The validation of models and metrics for continuous decision making will enable better assessment of user interfaces by developers and users. Users include, but are not limited to, marketing analysts monitoring news and social media sources, cyber defenders searching for threats in network traffic, operators of machine and sensor systems needing periodic adjustment and maintenance. With appropriate models and metrics in hand, we can improve our assessment of interactive visualizations, to ensure they support correct, useful, and timely decisions for streaming data.


Currently available information processing models are limited to discrete decision making instances. They do not capture well the mental mechanisms that support decision making tasks where novel information can arrive incomplete and/or at any time during the process. The latter are the situations of interest for AIM applications. Some of the current models are limited to only modeling response time or choice, and do not yet capture well the rich multimodal behaviors of interest in the current effort.

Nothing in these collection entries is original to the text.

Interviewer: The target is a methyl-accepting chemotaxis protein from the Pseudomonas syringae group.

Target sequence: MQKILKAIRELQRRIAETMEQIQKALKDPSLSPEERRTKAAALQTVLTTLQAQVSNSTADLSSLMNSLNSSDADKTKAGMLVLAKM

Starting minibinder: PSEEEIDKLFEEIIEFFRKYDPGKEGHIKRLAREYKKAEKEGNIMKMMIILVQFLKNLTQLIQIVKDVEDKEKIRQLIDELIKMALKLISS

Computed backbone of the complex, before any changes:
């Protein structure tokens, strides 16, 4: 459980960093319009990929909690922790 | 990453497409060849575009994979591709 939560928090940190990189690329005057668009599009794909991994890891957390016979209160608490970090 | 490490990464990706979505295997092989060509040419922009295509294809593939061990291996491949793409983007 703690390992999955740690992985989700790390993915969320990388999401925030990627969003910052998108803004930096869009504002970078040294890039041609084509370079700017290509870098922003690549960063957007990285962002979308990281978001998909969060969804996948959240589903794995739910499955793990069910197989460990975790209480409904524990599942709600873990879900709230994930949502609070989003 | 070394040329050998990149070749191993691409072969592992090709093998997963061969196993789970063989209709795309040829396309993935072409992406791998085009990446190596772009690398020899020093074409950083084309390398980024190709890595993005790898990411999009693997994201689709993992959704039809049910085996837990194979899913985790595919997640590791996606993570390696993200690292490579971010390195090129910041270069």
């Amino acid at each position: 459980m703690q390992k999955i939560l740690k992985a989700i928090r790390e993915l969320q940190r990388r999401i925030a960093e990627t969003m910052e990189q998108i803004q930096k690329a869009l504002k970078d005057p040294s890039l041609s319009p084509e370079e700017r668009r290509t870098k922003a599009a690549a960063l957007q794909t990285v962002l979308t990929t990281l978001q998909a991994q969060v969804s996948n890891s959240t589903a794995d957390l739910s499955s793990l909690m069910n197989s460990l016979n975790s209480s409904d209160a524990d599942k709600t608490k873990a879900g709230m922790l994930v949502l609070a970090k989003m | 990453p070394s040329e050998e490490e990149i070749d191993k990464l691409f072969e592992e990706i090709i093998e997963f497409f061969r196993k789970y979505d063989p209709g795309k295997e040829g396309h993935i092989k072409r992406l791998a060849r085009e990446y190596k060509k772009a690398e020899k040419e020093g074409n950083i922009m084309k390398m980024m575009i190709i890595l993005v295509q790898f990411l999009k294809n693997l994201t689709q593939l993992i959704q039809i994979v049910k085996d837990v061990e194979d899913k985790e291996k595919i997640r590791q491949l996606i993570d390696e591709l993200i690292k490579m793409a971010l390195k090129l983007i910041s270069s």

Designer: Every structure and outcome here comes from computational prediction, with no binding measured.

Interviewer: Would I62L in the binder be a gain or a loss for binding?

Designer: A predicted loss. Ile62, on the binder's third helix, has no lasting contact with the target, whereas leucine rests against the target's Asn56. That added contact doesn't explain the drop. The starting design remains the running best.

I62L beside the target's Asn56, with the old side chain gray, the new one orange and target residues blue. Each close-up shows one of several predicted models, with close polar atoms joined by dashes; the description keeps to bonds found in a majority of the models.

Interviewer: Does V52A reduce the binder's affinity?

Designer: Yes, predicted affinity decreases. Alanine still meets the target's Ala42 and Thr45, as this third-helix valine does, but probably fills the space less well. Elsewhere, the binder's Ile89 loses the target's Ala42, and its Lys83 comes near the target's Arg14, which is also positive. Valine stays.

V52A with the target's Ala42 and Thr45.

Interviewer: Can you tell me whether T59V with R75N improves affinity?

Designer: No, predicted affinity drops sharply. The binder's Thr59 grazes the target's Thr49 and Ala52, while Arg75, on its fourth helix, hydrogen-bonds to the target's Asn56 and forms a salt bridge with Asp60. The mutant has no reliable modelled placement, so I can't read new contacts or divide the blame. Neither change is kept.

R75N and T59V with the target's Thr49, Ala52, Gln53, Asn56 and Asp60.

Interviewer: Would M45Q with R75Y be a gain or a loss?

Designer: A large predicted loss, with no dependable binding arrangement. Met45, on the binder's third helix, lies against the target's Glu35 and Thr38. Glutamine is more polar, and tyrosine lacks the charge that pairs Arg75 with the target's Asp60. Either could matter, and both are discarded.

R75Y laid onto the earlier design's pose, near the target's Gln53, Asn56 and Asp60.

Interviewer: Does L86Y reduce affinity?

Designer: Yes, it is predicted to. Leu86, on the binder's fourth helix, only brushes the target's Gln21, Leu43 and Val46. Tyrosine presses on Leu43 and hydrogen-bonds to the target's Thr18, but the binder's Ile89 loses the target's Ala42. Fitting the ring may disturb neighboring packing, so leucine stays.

Our approach relies on the novel application of statistical and cognitive model measures, such as hazard functions and Gaussian processes, for functional analysis of multimodal behaviors during continuous decision making. We will use full dynamics of response, rather than the behaviors from only the end decision point in the task, to capture the ongoing mental activity. We particularly seek to characterize changes in the behavior dynamics that indicate shifts in cognitive mechanisms associated with changing task goals or demands. Metrics exist for response choices, eye and hand movement dynamics, response speeds, and verbal activity that capture well the component mental mechanisms that comprise continuous decision making. By leveraging a combination of these behaviors, we will advance our understanding of streaming analytics cognitive processes as an embodied combination of mental processes concurrently supporting the user’s broader goals.

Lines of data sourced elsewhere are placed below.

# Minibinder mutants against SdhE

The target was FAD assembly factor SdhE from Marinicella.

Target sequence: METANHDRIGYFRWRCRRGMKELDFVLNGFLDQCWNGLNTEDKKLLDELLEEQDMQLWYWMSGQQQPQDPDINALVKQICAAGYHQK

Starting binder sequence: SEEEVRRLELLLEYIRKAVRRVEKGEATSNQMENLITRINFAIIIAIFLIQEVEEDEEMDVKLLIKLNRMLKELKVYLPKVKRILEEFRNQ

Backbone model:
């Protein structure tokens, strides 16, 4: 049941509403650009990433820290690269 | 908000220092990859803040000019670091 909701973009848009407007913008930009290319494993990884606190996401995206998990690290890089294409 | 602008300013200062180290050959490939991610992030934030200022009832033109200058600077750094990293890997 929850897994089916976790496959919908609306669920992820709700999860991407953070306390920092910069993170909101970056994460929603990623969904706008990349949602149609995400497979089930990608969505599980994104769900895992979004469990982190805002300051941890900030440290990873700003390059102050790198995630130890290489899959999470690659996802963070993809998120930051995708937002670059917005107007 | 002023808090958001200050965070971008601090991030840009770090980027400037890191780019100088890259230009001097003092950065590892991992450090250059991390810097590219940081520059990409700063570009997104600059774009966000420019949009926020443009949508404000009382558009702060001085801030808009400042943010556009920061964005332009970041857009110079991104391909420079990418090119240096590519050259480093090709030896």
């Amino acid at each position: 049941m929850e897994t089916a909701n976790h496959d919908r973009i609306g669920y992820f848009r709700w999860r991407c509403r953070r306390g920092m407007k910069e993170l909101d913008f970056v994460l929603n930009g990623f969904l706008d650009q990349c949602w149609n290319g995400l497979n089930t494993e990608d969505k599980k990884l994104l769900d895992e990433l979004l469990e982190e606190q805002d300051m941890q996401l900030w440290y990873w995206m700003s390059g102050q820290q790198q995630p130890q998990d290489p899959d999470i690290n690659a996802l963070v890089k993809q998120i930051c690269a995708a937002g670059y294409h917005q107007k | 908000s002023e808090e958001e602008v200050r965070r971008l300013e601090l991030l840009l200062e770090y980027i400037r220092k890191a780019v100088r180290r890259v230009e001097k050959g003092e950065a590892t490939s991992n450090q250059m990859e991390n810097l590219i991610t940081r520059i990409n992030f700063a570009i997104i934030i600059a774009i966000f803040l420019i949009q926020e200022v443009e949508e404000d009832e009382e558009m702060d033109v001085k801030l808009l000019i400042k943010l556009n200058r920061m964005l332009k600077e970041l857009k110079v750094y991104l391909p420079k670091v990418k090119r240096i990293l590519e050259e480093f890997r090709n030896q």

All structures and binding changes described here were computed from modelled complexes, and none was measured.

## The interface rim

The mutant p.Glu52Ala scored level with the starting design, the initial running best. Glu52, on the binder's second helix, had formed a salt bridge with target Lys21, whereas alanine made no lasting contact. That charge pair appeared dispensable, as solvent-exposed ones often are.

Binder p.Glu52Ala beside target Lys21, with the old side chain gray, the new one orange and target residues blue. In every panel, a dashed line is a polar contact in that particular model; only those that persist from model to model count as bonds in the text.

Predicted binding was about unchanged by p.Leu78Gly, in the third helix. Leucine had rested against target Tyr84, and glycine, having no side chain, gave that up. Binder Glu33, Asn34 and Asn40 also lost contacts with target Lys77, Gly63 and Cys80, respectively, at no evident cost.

This research affects all human-machine analytics systems, particularly those designed for dynamic, streaming environments. It influences the basic science of cognitive modeling by developing novel methods for characterizing multimodal behavioral data that can be applied in any perceptual or cognitive domain. We will also further our understanding of the cognitive mechanisms that support analytic sensemaking. In connecting these methods to streaming analytics, we will establish critical metrics for assessing streaming analytics applications. We will provide ways to assess human decision making from direct responses as well as motor and eye movement dynamics. This means we can flexibly assess the efficacy of novel interfaces and visual analytics techniques for any streaming analytics domain.

Download the paper: Second Workshop on Visualizing Eye Tracking Data (ETVIS 2016), Baltimore, Maryland. BEST PAPER AWARD. Balint, J. T., Arendt, D. L., & Blaha, L. M. (2016, October). Storyline visualizations of eye tracking of movie viewing.

Learn more about real-time cognitive model-based operator assessments.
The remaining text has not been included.